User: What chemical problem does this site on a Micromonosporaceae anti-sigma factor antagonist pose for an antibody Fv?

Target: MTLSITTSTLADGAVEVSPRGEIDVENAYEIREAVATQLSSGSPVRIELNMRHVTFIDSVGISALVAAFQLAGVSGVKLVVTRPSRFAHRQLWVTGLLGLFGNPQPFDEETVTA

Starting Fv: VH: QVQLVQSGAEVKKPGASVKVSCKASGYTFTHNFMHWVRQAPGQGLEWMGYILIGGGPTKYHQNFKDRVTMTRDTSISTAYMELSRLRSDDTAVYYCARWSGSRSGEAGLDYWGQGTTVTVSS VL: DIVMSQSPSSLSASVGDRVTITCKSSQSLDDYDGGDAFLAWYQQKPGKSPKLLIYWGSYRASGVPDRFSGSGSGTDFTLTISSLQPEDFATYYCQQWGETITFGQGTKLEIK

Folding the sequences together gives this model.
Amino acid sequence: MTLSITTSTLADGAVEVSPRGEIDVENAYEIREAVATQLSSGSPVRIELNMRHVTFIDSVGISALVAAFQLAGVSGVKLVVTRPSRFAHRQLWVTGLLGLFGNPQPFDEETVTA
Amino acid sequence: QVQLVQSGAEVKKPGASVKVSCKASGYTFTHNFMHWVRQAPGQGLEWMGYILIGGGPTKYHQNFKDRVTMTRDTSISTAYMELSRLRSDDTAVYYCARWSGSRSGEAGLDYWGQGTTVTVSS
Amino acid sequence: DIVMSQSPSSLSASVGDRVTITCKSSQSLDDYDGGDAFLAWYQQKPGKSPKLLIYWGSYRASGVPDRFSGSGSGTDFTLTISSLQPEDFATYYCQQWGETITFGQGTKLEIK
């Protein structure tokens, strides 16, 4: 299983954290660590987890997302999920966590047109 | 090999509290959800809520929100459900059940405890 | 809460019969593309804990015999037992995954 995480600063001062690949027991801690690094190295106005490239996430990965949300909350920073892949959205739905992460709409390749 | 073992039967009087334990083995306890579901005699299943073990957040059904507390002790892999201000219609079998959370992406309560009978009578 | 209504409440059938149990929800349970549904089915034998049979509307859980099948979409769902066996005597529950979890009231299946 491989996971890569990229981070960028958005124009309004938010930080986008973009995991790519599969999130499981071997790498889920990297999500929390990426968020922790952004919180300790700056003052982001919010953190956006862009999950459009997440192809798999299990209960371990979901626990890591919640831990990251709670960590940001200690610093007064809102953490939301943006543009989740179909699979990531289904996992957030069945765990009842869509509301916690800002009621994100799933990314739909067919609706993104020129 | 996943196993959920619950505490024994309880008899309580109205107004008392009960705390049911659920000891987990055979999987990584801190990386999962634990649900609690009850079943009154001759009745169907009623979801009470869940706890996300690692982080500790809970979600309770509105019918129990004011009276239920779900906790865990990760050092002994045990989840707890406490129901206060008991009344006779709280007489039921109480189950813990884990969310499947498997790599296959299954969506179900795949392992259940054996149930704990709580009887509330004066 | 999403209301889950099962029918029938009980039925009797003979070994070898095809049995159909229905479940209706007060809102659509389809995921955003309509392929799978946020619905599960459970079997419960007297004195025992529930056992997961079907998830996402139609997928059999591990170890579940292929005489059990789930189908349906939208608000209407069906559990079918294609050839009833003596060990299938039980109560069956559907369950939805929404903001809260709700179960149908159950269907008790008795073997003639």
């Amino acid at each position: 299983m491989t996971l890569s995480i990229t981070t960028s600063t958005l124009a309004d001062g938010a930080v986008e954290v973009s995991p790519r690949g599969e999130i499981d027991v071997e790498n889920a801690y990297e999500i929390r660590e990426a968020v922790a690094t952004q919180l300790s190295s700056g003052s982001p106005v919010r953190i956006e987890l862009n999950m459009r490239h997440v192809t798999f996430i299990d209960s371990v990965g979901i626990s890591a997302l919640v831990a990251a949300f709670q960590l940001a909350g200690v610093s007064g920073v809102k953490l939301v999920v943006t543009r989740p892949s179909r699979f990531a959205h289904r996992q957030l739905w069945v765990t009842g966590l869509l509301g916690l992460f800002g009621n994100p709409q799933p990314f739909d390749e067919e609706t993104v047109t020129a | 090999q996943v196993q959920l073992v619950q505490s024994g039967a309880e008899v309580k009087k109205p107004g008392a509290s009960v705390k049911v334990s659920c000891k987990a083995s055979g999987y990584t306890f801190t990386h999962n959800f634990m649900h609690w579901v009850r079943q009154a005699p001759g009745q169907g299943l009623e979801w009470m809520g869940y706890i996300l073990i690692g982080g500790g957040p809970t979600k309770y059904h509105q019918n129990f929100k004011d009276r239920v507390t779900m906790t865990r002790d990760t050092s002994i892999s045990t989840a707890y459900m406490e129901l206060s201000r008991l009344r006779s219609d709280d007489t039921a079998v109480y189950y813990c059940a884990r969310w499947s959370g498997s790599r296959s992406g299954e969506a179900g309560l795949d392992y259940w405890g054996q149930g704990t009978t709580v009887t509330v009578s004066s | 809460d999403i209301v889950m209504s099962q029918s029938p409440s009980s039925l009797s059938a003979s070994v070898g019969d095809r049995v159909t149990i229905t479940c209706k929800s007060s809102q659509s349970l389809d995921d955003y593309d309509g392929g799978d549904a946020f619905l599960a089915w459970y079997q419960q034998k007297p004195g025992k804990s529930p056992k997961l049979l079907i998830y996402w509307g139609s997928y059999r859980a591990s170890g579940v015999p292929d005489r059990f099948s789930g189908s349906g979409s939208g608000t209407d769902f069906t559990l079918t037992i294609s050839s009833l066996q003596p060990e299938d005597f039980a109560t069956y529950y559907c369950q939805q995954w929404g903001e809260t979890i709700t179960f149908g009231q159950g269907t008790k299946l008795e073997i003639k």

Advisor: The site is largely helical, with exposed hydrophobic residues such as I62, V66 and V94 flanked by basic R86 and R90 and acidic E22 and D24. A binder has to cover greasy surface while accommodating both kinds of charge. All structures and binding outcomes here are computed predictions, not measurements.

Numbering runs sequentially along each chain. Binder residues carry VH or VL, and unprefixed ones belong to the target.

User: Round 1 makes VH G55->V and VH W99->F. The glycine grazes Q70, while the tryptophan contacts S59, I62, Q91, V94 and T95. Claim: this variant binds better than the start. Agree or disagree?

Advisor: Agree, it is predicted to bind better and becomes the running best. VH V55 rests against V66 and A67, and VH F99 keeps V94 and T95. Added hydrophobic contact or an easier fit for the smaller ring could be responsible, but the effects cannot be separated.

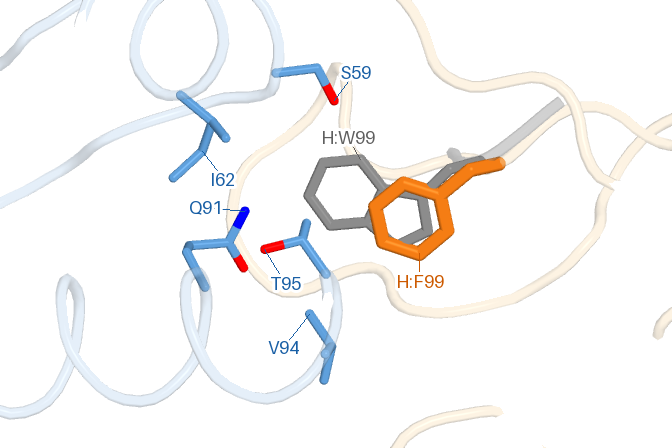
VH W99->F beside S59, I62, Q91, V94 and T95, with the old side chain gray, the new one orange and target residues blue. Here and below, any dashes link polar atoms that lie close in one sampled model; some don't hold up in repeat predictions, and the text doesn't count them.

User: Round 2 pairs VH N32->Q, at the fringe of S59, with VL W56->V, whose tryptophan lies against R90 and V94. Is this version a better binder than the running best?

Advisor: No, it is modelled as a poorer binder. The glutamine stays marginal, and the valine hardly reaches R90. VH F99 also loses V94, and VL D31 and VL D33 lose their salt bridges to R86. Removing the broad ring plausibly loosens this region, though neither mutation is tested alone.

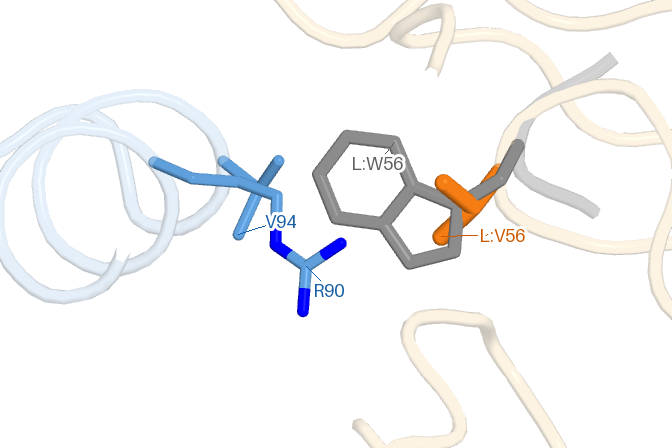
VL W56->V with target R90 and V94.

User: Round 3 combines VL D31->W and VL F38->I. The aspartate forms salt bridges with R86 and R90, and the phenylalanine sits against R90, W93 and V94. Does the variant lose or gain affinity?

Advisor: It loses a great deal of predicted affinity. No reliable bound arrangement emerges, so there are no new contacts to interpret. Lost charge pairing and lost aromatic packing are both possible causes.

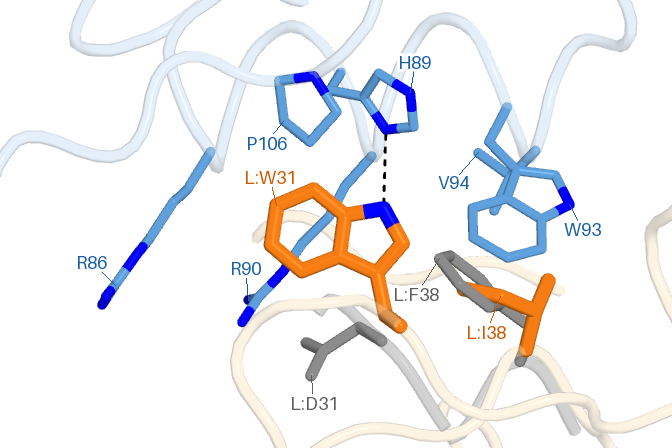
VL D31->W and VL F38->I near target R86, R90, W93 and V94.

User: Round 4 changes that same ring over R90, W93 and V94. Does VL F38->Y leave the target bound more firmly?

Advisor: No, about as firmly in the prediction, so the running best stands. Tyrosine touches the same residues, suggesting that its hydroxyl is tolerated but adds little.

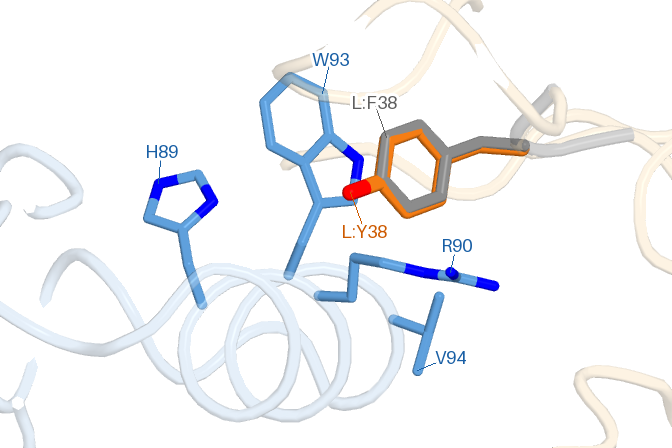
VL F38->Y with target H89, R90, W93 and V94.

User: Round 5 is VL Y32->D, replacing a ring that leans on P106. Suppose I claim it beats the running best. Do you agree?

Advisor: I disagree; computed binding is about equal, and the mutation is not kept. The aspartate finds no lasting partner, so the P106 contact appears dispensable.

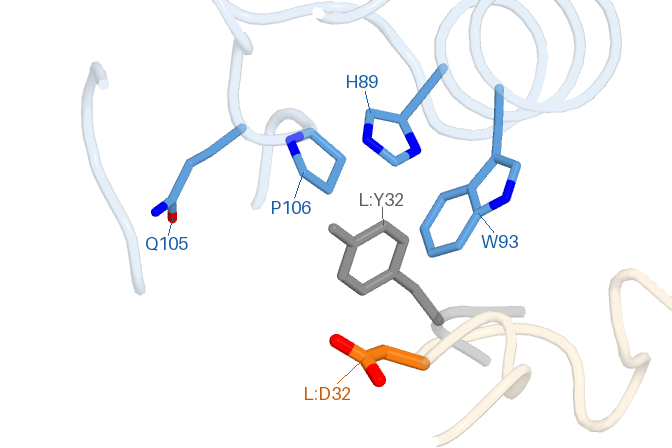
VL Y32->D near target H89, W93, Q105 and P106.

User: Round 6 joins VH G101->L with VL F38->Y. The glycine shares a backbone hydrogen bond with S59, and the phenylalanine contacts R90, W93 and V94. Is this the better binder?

--------------------------------------------------

Tally up the lines above in which "both" occurs. Give the result as a bare number.

2